Déjà, en mars dernier, lors de la cérémonie des 80 ans du CRIF, il avait déclaré, sur un ton martial : « Nous serons intraitables envers l'antisémitisme », en pleine recrudescence dans notre pays depuis les attaques du Hamas en Israël, le 7 octobre, avec 366 faits enregistrés au premier trimestre de cette année, soit une augmentation de 300 % par rapport aux trois premiers mois de l’année précédente. Quelques jours après, Sciences Po était bloquée par des militants en keffieh hurlant des slogans niant l’existence d’Israël avec, à leurs côtés, les orchestrateurs du chaos : les députés de La France insoumise et la très pro-palestinienne Rima Hassan, candidate aux élections européennes. Face à ces représentants d’un antisémitisme décomplexé qui nazifient Israël et héroïsent le Hamas, la direction de Science Po ne s’est pas, quant à elle, montrée « intraitable ». Bien au contraire, par lâcheté et complaisance, elle a traité avec les manifestants en se couchant devant leurs revendications. Les militants ont donc eu leur débat et n’ont pas été inquiétés par des procédures disciplinaires. Peu importe si des étudiants de confession juive se sentent menacés, comme très certainement cette jeune fille ostracisée de l’amphi historique de Sciences Po Boutny, rebaptisé Gaza, parce qu’elle était juive.
Intraitable… En avril, Macron a encore une fois utilisé son adjectif belliqueux préféré qui, seul dans la bouche d’un Clint Eastwood, peut paraître crédible. Cette fois, c’était lors d’un déplacement dans une école parisienne après les agressions de la jeune Samara, lynchée parce qu’elle voulait vivre à l’européenne, et de Shamseddine, tabassé à mort pour avoir envoyé des textos à la sœur de l’un de ses assassins.

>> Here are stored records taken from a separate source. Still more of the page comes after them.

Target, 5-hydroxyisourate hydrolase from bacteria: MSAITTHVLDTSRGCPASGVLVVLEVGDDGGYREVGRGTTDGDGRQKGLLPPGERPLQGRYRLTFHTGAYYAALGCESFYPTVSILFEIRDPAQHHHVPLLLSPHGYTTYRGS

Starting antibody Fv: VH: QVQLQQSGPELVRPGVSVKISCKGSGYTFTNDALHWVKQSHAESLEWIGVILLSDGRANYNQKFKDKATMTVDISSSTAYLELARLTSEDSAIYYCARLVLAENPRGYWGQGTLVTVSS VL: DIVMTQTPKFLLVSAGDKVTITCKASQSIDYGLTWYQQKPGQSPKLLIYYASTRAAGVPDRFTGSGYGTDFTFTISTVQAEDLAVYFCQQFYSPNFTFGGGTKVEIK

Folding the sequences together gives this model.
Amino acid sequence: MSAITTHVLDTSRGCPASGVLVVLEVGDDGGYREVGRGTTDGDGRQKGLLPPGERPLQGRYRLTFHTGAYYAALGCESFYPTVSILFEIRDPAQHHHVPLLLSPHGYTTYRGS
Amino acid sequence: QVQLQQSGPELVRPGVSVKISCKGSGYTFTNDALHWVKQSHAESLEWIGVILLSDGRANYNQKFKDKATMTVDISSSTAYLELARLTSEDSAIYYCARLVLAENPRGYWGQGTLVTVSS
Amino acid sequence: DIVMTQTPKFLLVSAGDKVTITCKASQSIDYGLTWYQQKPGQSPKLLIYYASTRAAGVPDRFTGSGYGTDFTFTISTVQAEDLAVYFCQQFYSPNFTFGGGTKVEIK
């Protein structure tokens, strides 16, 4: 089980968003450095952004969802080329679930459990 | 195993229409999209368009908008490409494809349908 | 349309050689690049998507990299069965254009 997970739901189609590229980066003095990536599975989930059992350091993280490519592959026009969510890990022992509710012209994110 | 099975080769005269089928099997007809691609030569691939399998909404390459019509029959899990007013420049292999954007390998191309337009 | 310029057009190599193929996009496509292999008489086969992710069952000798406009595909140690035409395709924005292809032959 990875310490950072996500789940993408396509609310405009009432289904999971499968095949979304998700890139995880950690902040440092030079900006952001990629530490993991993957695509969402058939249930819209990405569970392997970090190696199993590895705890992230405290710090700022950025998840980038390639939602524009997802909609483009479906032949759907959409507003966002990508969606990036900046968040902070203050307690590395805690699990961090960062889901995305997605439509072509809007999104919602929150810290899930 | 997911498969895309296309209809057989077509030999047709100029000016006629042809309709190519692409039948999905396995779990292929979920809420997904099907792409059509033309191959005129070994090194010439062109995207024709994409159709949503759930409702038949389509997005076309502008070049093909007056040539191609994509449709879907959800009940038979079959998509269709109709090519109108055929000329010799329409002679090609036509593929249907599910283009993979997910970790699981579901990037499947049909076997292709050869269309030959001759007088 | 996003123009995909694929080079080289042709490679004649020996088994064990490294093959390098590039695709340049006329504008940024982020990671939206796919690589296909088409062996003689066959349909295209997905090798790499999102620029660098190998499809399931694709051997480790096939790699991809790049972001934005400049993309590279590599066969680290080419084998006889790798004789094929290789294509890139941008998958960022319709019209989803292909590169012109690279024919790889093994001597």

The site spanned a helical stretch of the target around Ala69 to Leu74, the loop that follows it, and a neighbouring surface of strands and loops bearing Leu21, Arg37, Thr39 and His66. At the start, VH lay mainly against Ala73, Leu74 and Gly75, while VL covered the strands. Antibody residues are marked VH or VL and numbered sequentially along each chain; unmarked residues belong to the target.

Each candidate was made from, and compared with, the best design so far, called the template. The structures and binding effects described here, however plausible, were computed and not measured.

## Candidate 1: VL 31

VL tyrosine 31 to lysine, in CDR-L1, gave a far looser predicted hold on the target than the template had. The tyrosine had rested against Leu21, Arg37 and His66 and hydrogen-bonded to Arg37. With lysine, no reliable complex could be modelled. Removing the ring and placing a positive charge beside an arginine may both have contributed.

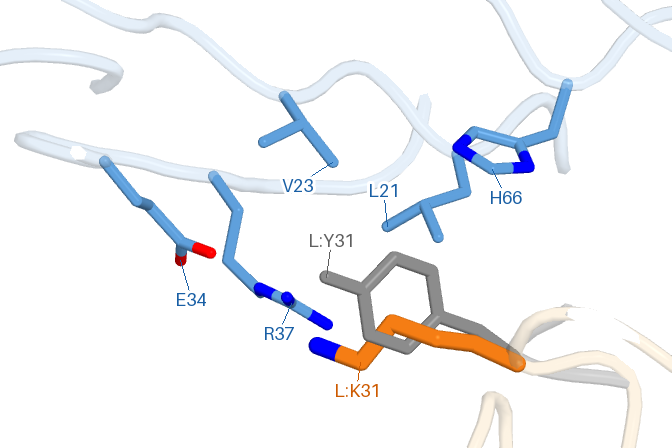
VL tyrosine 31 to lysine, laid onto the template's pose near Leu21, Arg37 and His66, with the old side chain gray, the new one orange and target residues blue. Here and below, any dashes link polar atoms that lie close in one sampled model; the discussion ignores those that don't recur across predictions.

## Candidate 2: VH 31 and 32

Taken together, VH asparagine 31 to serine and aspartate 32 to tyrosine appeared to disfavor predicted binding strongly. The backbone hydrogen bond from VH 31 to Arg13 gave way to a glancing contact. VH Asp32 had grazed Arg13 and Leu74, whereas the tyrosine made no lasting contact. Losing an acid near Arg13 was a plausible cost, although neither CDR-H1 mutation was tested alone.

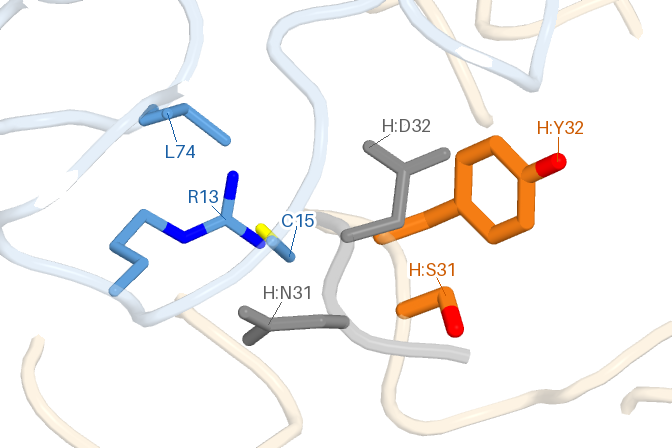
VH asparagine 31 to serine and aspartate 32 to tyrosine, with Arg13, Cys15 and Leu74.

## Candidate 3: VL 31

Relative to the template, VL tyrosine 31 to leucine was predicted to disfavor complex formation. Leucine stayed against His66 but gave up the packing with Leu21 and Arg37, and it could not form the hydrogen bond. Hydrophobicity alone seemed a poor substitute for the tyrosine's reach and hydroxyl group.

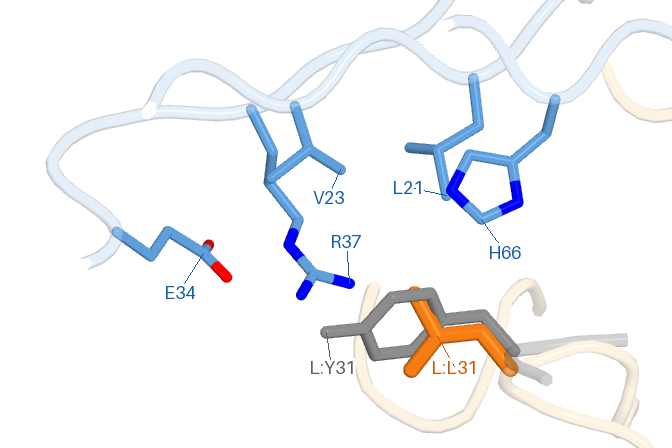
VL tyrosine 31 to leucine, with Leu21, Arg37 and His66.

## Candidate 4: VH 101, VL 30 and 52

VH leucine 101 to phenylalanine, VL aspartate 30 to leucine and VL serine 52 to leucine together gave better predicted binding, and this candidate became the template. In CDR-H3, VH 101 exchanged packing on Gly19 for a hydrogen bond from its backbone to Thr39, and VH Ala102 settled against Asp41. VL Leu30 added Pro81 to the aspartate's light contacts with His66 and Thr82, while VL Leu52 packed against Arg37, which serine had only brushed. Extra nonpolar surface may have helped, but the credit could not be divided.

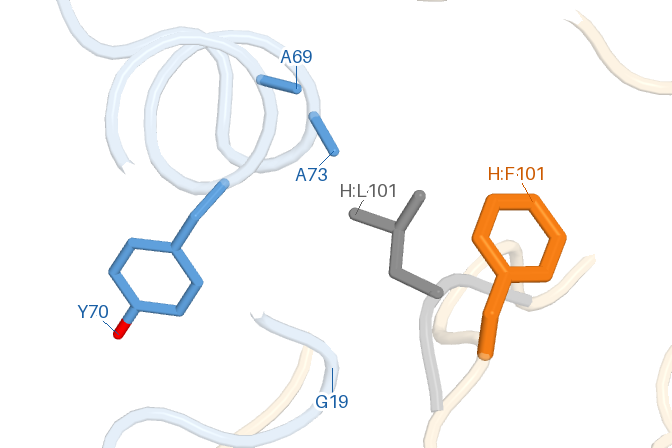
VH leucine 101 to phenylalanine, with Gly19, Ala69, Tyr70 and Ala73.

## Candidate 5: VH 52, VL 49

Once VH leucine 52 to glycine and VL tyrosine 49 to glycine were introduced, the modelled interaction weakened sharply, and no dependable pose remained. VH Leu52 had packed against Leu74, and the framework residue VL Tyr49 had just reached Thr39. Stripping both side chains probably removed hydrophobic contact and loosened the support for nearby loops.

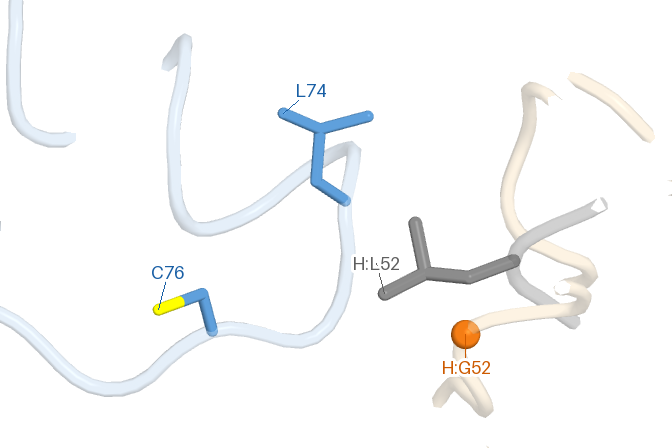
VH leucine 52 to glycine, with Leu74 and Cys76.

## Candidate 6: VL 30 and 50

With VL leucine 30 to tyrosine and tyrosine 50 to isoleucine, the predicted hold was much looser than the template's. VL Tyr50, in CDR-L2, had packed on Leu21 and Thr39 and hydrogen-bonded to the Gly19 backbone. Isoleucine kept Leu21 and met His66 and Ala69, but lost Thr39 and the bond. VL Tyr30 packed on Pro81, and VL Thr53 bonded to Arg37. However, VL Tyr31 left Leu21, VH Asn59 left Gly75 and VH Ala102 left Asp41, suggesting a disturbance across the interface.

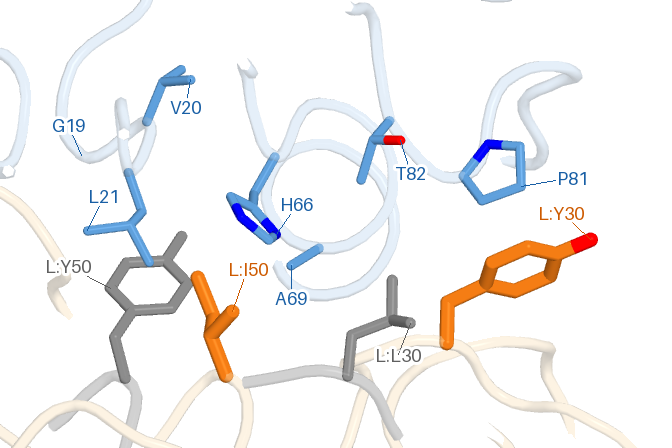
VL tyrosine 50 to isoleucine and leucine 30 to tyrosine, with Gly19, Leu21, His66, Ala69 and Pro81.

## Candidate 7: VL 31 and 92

Intraitable… intraitable… intraitable, ce n’est pas en sautant comme un cabri sur l’estrade de l’autorité qui tombe en ruine que ce mot se transforme en acte. Le gouvernement est tout, sauf intraitable. Si, vraiment, il l’était, Éric Dupond-Moretti n'aurait pas recadré les magistrats du tribunal judiciaire de Marseille qui alertaient sur l’insuffisance des réponses pénales face à l’ampleur du trafic de drogue qui s’étend, corrompt et sème le chaos chaque jour.
Si le gouvernement était intraitable, les forces de l’ordre ne sanctionneraient pas le port d’une arme blanche d’une simple amende de 500 euros alors qu’il y a 120 attaques au couteau par jour.
Si le gouvernement était intraitable, le garde des Sceaux n’aurait pas proposé des flyers pour rappeler aux parents de mineurs délinquants leurs « obligations » au lendemain des émeutes de juin dont les dégâts ont coûté quatre fois ceux de 2005, avec un montant s’élevant à un milliard d'euros. Emmanuel Macron n’aurait pas, non plus, mis une pièce dans la machine de la culture de l’excuse en mettant sur le compte de l’oisiveté la cause du déchaînement de violence.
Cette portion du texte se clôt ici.